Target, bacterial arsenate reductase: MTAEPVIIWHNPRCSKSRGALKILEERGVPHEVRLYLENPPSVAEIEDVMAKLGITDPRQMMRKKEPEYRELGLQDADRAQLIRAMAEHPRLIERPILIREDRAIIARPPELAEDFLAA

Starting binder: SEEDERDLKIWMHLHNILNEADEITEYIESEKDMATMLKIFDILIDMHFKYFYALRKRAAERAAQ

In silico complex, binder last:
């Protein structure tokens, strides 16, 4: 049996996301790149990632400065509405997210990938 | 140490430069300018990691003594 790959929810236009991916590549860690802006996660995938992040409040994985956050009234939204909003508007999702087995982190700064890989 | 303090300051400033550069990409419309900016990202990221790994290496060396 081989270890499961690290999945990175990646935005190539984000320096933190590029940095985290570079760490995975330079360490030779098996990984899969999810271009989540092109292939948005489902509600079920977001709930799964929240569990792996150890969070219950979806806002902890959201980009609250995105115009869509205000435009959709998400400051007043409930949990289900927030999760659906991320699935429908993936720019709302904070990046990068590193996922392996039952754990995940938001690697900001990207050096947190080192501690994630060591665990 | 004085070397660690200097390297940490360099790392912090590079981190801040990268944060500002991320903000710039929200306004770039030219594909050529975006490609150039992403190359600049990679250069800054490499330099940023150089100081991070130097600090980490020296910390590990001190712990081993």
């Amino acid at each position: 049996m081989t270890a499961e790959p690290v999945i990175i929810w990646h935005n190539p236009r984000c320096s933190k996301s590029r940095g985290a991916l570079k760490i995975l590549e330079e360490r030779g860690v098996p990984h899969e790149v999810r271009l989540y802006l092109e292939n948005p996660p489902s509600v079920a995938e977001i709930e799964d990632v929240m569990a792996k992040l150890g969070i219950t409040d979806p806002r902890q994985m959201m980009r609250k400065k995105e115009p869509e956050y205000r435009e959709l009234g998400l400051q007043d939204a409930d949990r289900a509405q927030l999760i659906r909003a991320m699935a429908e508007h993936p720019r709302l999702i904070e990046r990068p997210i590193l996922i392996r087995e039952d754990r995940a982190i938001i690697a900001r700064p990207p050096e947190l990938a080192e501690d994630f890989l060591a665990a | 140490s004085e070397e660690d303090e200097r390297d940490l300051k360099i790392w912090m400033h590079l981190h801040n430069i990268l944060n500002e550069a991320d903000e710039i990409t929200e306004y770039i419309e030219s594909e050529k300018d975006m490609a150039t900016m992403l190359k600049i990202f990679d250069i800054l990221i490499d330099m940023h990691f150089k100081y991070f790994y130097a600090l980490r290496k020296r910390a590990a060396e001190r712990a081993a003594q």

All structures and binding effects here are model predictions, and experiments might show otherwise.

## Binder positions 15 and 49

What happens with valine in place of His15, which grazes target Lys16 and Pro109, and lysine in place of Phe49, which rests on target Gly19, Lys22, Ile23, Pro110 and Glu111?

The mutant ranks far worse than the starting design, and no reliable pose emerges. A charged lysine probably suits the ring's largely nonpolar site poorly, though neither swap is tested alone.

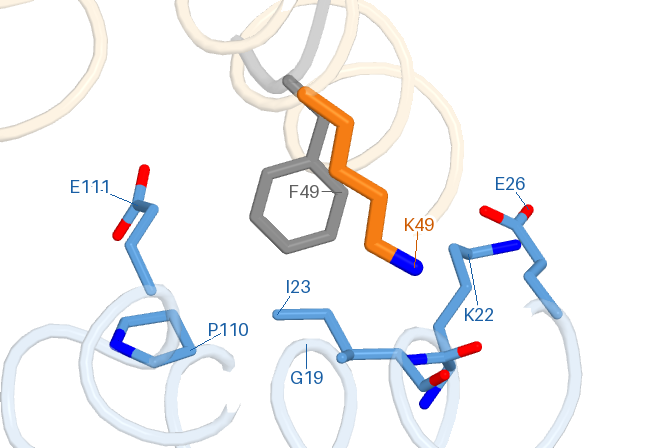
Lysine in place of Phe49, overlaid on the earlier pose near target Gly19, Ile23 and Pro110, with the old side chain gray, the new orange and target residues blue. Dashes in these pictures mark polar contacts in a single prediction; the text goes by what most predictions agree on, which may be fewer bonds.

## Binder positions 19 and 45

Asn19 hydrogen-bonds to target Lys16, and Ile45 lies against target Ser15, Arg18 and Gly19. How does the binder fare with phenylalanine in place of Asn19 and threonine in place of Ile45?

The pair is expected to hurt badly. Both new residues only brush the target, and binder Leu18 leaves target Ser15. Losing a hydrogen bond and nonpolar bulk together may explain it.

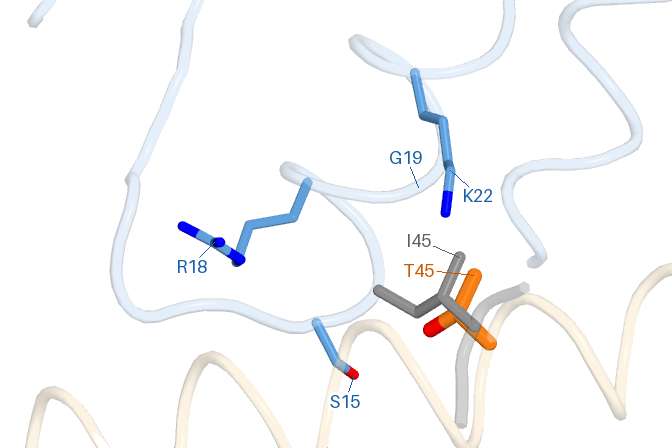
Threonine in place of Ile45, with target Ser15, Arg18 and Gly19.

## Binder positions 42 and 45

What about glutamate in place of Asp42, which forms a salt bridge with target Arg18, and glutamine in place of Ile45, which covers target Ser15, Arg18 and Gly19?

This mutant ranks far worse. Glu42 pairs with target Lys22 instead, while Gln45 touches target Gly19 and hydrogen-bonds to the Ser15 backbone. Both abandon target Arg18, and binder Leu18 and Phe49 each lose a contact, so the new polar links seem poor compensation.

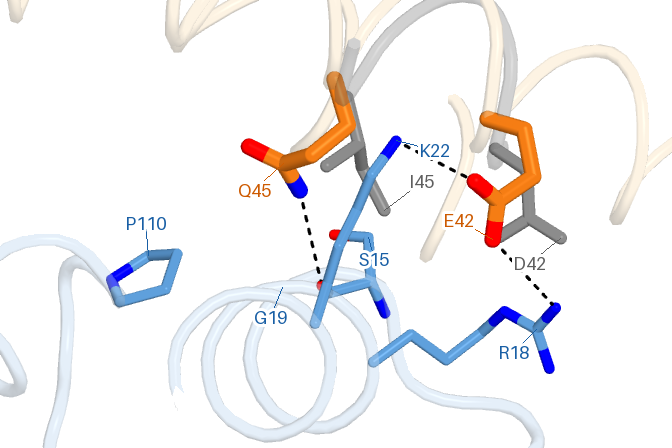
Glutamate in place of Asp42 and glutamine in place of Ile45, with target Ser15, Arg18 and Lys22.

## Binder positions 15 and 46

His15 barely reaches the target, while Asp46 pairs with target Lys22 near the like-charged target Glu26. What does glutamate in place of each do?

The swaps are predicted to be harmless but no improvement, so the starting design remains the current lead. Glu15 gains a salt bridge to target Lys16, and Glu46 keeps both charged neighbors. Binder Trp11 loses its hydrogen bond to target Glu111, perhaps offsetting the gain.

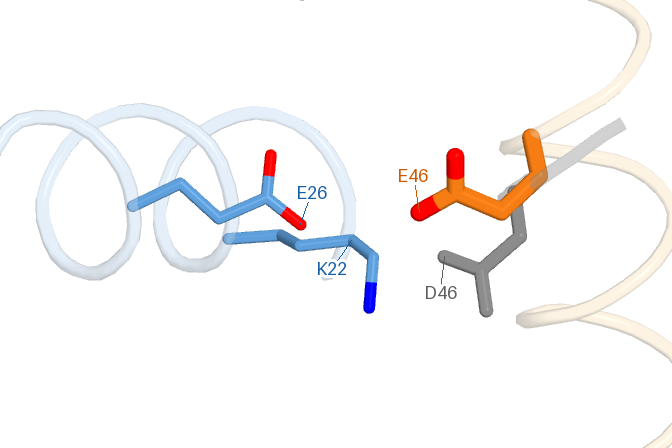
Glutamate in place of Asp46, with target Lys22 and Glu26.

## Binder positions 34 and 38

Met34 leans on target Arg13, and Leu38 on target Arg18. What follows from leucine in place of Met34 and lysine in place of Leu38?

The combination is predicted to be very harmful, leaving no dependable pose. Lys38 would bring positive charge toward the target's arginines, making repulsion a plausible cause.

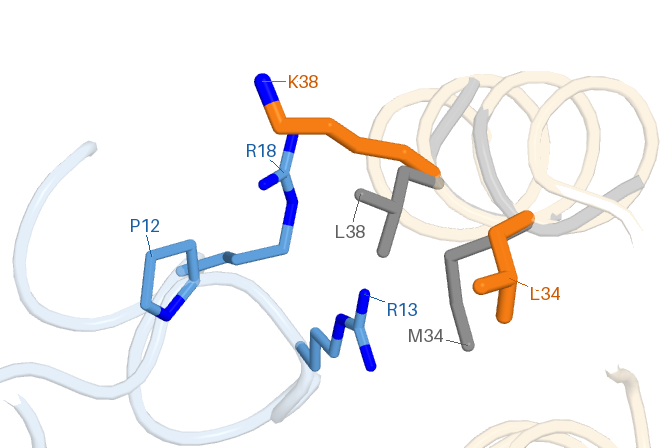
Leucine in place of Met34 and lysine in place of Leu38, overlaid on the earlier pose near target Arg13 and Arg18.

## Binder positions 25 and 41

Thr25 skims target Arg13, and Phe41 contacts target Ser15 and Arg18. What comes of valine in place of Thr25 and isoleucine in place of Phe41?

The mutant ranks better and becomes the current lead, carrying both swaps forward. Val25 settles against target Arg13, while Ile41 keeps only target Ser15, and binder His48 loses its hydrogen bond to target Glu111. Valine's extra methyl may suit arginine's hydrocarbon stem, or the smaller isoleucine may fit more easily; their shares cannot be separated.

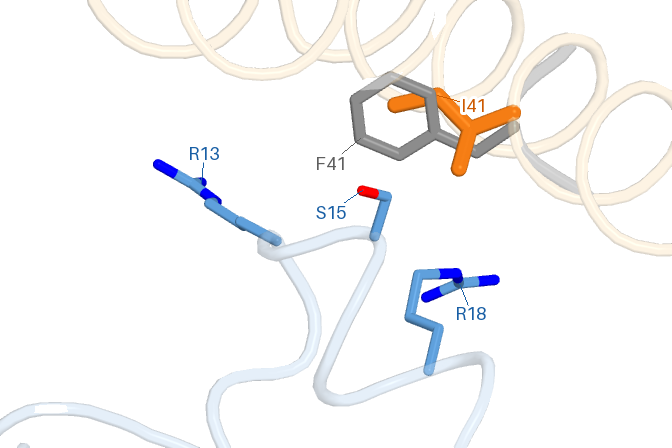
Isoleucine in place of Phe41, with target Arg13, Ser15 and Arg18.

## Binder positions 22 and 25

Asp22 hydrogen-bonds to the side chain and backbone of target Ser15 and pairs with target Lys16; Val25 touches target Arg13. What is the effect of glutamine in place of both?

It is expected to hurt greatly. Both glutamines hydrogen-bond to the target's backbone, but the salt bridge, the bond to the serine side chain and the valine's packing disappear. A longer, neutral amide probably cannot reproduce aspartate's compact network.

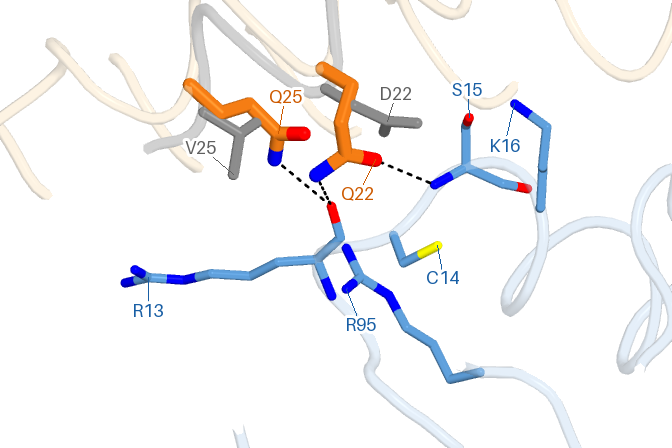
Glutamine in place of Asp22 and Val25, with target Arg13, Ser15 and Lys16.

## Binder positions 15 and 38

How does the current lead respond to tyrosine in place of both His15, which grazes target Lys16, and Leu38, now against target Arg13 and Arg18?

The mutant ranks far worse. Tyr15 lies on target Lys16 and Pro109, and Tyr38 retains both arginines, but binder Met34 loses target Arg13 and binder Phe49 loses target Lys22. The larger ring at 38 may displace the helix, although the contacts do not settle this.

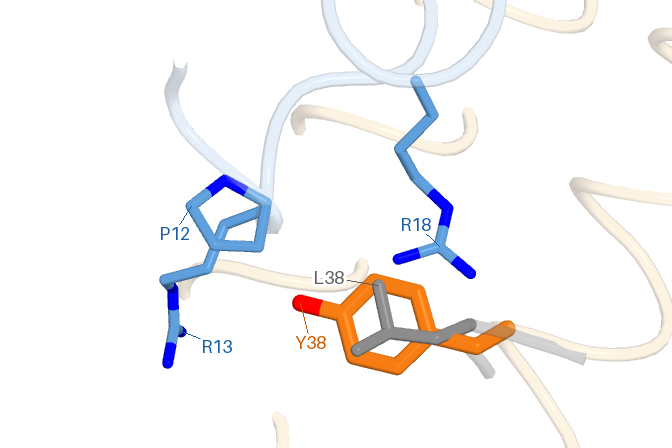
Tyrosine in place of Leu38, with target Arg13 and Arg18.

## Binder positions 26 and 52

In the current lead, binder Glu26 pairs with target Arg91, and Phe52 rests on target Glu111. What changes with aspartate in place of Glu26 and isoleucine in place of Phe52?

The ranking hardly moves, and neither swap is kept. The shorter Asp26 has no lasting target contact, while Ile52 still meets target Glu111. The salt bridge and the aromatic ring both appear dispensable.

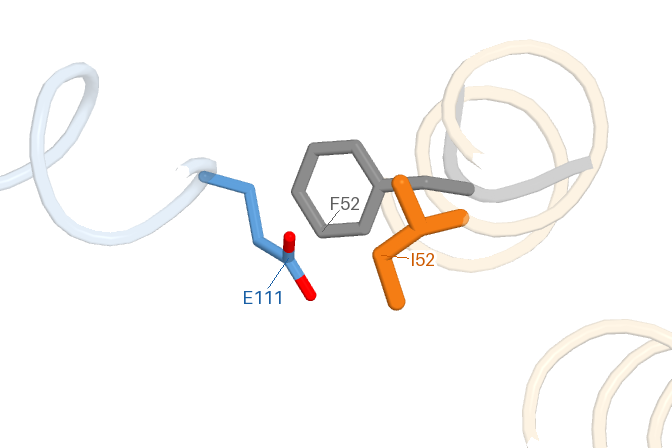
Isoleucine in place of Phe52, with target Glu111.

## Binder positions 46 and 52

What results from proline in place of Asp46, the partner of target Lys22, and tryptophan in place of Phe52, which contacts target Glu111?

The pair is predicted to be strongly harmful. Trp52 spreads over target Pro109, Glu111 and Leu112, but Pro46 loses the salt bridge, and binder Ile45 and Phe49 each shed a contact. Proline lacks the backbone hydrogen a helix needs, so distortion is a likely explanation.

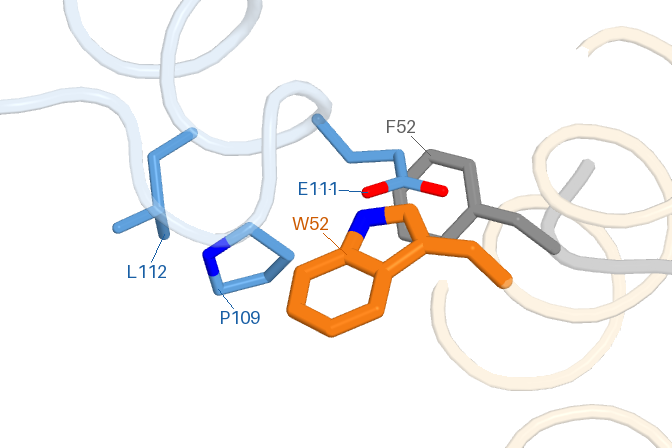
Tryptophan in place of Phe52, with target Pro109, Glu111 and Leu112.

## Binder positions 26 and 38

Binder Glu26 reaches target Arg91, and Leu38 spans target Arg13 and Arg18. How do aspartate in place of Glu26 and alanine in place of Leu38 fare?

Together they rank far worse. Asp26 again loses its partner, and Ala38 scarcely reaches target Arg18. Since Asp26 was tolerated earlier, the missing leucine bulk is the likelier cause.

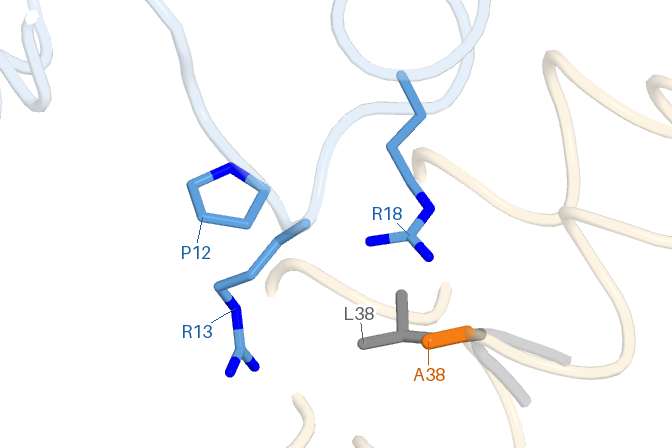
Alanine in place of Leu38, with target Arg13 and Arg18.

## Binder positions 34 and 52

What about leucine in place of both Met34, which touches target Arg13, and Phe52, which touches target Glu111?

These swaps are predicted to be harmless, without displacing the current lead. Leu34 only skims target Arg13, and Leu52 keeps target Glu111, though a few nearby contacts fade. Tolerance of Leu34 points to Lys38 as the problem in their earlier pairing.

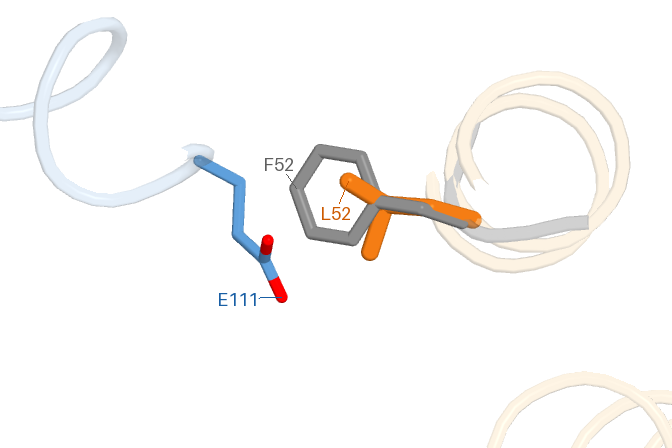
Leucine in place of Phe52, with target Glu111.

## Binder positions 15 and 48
--------
• [Assignment] Give again, unchanged, only the lines from the line containing "The pair is predicted" to the last line of the records above. Pictures do not belong in the copy.

• [Task solution]
The pair is predicted to be strongly harmful. Trp52 spreads over target Pro109, Glu111 and Leu112, but Pro46 loses the salt bridge, and binder Ile45 and Phe49 each shed a contact. Proline lacks the backbone hydrogen a helix needs, so distortion is a likely explanation.

Tryptophan in place of Phe52, with target Pro109, Glu111 and Leu112.

## Binder positions 26 and 38

Binder Glu26 reaches target Arg91, and Leu38 spans target Arg13 and Arg18. How do aspartate in place of Glu26 and alanine in place of Leu38 fare?

Together they rank far worse. Asp26 again loses its partner, and Ala38 scarcely reaches target Arg18. Since Asp26 was tolerated earlier, the missing leucine bulk is the likelier cause.

Alanine in place of Leu38, with target Arg13 and Arg18.

## Binder positions 34 and 52

What about leucine in place of both Met34, which touches target Arg13, and Phe52, which touches target Glu111?

These swaps are predicted to be harmless, without displacing the current lead. Leu34 only skims target Arg13, and Leu52 keeps target Glu111, though a few nearby contacts fade. Tolerance of Leu34 points to Lys38 as the problem in their earlier pairing.

Leucine in place of Phe52, with target Glu111.

## Binder positions 15 and 48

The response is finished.